= Task goal =
When you reproduce the entries below, keep each one exact and drop any pictures.

= Records drawn from a dataset =
________________________________________
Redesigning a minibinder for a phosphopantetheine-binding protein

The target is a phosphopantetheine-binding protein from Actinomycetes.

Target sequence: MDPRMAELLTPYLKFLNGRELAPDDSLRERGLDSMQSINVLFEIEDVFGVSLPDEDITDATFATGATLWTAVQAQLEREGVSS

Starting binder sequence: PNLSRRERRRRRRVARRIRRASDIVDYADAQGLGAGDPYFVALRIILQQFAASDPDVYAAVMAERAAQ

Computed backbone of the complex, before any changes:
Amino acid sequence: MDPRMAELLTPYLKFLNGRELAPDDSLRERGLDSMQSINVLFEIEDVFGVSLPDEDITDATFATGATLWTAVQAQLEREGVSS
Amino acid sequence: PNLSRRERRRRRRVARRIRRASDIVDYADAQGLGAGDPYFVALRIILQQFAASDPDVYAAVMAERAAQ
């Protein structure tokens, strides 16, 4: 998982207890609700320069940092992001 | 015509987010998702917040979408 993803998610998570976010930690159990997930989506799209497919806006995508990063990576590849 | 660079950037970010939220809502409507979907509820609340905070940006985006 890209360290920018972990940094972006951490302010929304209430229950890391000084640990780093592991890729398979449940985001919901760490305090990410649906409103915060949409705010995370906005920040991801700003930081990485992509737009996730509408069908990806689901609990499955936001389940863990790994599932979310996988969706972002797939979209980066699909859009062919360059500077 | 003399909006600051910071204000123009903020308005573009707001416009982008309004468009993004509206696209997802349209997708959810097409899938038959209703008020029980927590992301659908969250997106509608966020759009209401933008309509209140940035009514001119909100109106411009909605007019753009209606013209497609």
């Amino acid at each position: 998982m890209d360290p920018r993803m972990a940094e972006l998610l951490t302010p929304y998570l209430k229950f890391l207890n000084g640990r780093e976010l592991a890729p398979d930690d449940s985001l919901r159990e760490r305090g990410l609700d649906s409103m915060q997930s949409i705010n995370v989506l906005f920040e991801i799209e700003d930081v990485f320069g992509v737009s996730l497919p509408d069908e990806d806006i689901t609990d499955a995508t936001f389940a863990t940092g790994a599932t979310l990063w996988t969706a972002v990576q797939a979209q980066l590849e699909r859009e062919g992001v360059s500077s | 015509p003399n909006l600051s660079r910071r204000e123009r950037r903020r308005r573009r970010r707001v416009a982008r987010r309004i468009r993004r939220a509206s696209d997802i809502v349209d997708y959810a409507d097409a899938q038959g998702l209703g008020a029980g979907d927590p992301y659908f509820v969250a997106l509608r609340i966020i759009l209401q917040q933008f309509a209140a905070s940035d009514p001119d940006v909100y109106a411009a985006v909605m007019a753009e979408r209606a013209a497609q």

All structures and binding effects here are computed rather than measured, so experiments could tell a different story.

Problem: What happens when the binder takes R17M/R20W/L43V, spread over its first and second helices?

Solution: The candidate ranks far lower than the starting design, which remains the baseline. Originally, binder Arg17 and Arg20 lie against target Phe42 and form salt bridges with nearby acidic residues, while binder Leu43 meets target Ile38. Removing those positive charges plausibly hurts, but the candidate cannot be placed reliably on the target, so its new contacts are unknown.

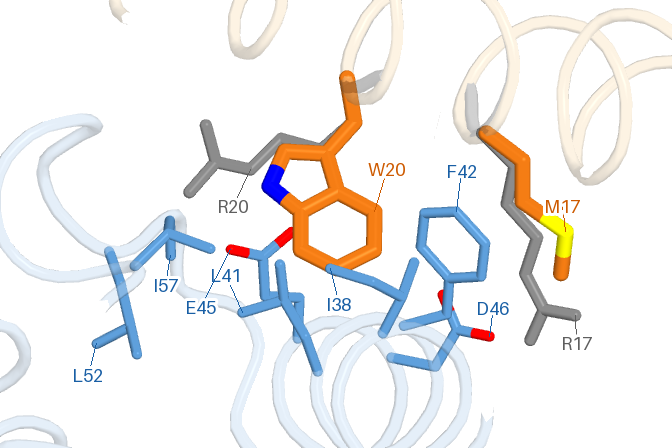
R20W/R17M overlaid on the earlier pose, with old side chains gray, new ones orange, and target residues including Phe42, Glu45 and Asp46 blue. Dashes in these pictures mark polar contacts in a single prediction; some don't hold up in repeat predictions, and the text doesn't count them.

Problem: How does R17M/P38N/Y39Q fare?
________________________________________
= Answer to this task =
Redesigning a minibinder for a phosphopantetheine-binding protein

The target is a phosphopantetheine-binding protein from Actinomycetes.

Target sequence: MDPRMAELLTPYLKFLNGRELAPDDSLRERGLDSMQSINVLFEIEDVFGVSLPDEDITDATFATGATLWTAVQAQLEREGVSS

Starting binder sequence: PNLSRRERRRRRRVARRIRRASDIVDYADAQGLGAGDPYFVALRIILQQFAASDPDVYAAVMAERAAQ

Computed backbone of the complex, before any changes:
Amino acid sequence: MDPRMAELLTPYLKFLNGRELAPDDSLRERGLDSMQSINVLFEIEDVFGVSLPDEDITDATFATGATLWTAVQAQLEREGVSS
Amino acid sequence: PNLSRRERRRRRRVARRIRRASDIVDYADAQGLGAGDPYFVALRIILQQFAASDPDVYAAVMAERAAQ
């Protein structure tokens, strides 16, 4: 998982207890609700320069940092992001 | 015509987010998702917040979408 993803998610998570976010930690159990997930989506799209497919806006995508990063990576590849 | 660079950037970010939220809502409507979907509820609340905070940006985006 890209360290920018972990940094972006951490302010929304209430229950890391000084640990780093592991890729398979449940985001919901760490305090990410649906409103915060949409705010995370906005920040991801700003930081990485992509737009996730509408069908990806689901609990499955936001389940863990790994599932979310996988969706972002797939979209980066699909859009062919360059500077 | 003399909006600051910071204000123009903020308005573009707001416009982008309004468009993004509206696209997802349209997708959810097409899938038959209703008020029980927590992301659908969250997106509608966020759009209401933008309509209140940035009514001119909100109106411009909605007019753009209606013209497609």
């Amino acid at each position: 998982m890209d360290p920018r993803m972990a940094e972006l998610l951490t302010p929304y998570l209430k229950f890391l207890n000084g640990r780093e976010l592991a890729p398979d930690d449940s985001l919901r159990e760490r305090g990410l609700d649906s409103m915060q997930s949409i705010n995370v989506l906005f920040e991801i799209e700003d930081v990485f320069g992509v737009s996730l497919p509408d069908e990806d806006i689901t609990d499955a995508t936001f389940a863990t940092g790994a599932t979310l990063w996988t969706a972002v990576q797939a979209q980066l590849e699909r859009e062919g992001v360059s500077s | 015509p003399n909006l600051s660079r910071r204000e123009r950037r903020r308005r573009r970010r707001v416009a982008r987010r309004i468009r993004r939220a509206s696209d997802i809502v349209d997708y959810a409507d097409a899938q038959g998702l209703g008020a029980g979907d927590p992301y659908f509820v969250a997106l509608r609340i966020i759009l209401q917040q933008f309509a209140a905070s940035d009514p001119d940006v909100y109106a411009a985006v909605m007019a753009e979408r209606a013209a497609q």

All structures and binding effects here are computed rather than measured, so experiments could tell a different story.

Problem: What happens when the binder takes R17M/R20W/L43V, spread over its first and second helices?

Solution: The candidate ranks far lower than the starting design, which remains the baseline. Originally, binder Arg17 and Arg20 lie against target Phe42 and form salt bridges with nearby acidic residues, while binder Leu43 meets target Ile38. Removing those positive charges plausibly hurts, but the candidate cannot be placed reliably on the target, so its new contacts are unknown.

R20W/R17M overlaid on the earlier pose, with old side chains gray, new ones orange, and target residues including Phe42, Glu45 and Asp46 blue. Dashes in these pictures mark polar contacts in a single prediction; some don't hold up in repeat predictions, and the text doesn't count them.

Problem: How does R17M/P38N/Y39Q fare?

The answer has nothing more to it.